GExplore is a bioinformatics platform for genome-scale exploration of gene and protein function in C. elegans — a nematode worm that has been a cornerstone of genetics research for decades. First launched in 2009 by Dr. Harald Hutter's lab at Simon Fraser University, it had served researchers for over ten years when I joined to lead its redesign. Working closely with Dr. Hutter and developer Mehrdad Moosavi, I rebuilt the experience around clarity — turning dense scientific data into something researchers could actually explore.
Scientific tools are built by scientists, for function — which too often leaves the interface an afterthought. GExplore worked, but a decade of research data had outgrown its design.
Valuable datasets sat outside the big centralized repositories — hard to reach and harder to cross-reference. Researchers needed a single, optimized place to explore them, with the data kept current for comprehensive analysis.
Bioinformatics tools tend to prioritize raw functionality over usability. But an intuitive, multi-functional interface is exactly what makes data extraction efficient — the difference between a tool scientists tolerate and one they reach for.
Selecting and structuring the right data is only half the job. Presenting it clearly — so a researcher can draw a meaningful insight at a glance — matters just as much.

To design for GExplore, I had to understand what it is really for — and why a one-millimetre worm has quietly shaped modern medicine.
C. elegans is one of biology’s most important model organisms: simple, transparent, and mapped down to every cell. What researchers learn in the worm routinely reshapes our understanding of human genetics and disease.
In 2024 the Nobel Prize in Medicine went to Victor Ambros and Gary Ruvkun for discovering how microRNAs regulate genes — work done in C. elegans. GExplore is a tool built to accelerate exactly this kind of genome-scale discovery.
At its core, GExplore is a fast way to ask complex questions across large groups of genes — and get a usable answer back.
Gene, mutation, and protein databases sit alongside three genome-scale expression datasets, together giving researchers quick access to curated data in one place.
The point is speed of insight: get an overview of the biological and biochemical functions of large gene groups that share a set of features, then take that shortlist into the lab for deeper analysis.

A research tool still deserves a point of view.

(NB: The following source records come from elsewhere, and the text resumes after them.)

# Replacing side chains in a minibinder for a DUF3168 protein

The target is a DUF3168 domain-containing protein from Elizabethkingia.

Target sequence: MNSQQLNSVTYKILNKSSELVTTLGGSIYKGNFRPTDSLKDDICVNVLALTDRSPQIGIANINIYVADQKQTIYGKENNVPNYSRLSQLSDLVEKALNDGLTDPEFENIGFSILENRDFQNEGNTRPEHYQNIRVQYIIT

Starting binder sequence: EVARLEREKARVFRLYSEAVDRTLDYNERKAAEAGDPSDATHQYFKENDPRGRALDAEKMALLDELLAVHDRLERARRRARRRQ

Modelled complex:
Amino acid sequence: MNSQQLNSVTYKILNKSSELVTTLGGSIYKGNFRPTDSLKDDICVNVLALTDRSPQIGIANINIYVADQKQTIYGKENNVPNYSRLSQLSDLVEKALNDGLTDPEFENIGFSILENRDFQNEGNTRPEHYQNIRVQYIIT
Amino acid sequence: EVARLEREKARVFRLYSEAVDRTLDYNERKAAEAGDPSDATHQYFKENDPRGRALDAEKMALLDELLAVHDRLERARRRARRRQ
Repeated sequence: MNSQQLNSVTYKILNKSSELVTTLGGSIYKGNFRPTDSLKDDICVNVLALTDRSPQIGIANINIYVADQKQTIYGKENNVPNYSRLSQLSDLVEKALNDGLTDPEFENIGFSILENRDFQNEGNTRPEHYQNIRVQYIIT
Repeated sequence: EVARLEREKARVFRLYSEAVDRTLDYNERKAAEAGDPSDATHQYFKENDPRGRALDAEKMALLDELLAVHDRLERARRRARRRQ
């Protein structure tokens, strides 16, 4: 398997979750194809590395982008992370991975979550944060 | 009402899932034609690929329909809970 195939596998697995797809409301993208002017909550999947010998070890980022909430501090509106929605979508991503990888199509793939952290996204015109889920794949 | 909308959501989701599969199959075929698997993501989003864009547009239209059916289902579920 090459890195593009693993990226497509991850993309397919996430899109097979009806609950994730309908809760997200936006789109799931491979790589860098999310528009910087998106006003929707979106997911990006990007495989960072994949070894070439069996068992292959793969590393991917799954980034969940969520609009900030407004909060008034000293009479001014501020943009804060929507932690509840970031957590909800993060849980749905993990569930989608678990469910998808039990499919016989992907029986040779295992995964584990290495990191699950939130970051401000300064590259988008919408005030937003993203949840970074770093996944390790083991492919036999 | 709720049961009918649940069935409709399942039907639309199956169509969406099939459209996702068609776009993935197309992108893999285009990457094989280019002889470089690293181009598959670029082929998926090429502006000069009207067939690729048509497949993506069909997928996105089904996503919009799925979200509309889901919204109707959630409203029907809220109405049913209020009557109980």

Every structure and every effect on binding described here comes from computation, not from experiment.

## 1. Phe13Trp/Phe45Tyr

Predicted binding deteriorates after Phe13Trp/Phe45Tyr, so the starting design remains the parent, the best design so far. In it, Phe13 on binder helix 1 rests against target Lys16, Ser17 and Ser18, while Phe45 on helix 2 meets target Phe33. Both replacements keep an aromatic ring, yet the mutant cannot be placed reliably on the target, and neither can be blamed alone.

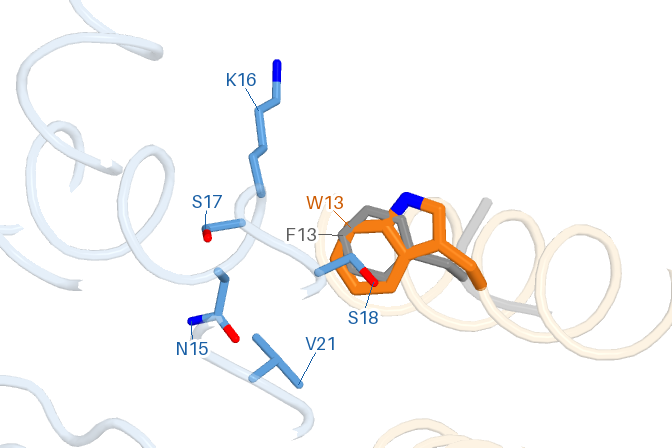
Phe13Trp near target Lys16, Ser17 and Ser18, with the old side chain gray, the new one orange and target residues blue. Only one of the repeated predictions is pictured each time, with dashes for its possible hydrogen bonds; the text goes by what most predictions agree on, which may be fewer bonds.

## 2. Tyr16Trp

I gave GExplore an identity that feels modern and credible without losing its scientific core.
The mark is drawn from the silhouette of C. elegans itself, with a subtle DNA double-helix worked into the form — the organism and the data it represents, in one symbol.
I defined the typography and colour rules behind the platform — a clean, blue-led palette and type system — so the design stays consistent as the tool keeps growing.


Most of the work lived in three screens — search, display, and help — each rethought around how researchers actually move through data.
Every field carries an inline help icon and autosuggest, so researchers find the right terms without leaving the page. Search and clear sit in a sticky bar, and search only activates once a valid input is entered — a quiet signal that you are ready to go.
The results view centres on a collapsible sidebar — search summary, display options, export, and help — that folds away to hand the screen back to the data. Columns reorder, plots open full-screen, and large multi-gene tables stay smooth to navigate.
I consolidated the guidance into a single help page that mirrors the real workflow, walking new users through search inputs and display options in the order they would meet them.
Remote, interdisciplinary work asks for more communication than an in-person studio, not less. Translating a scientist’s needs into design meant listening carefully and planning deliberately — and it sharpened how I work.
Bioinformatics tools are critical infrastructure for research. The best thing design can do for them is get out of the way — make it simple and efficient for scientists to reach, read, and act on their data.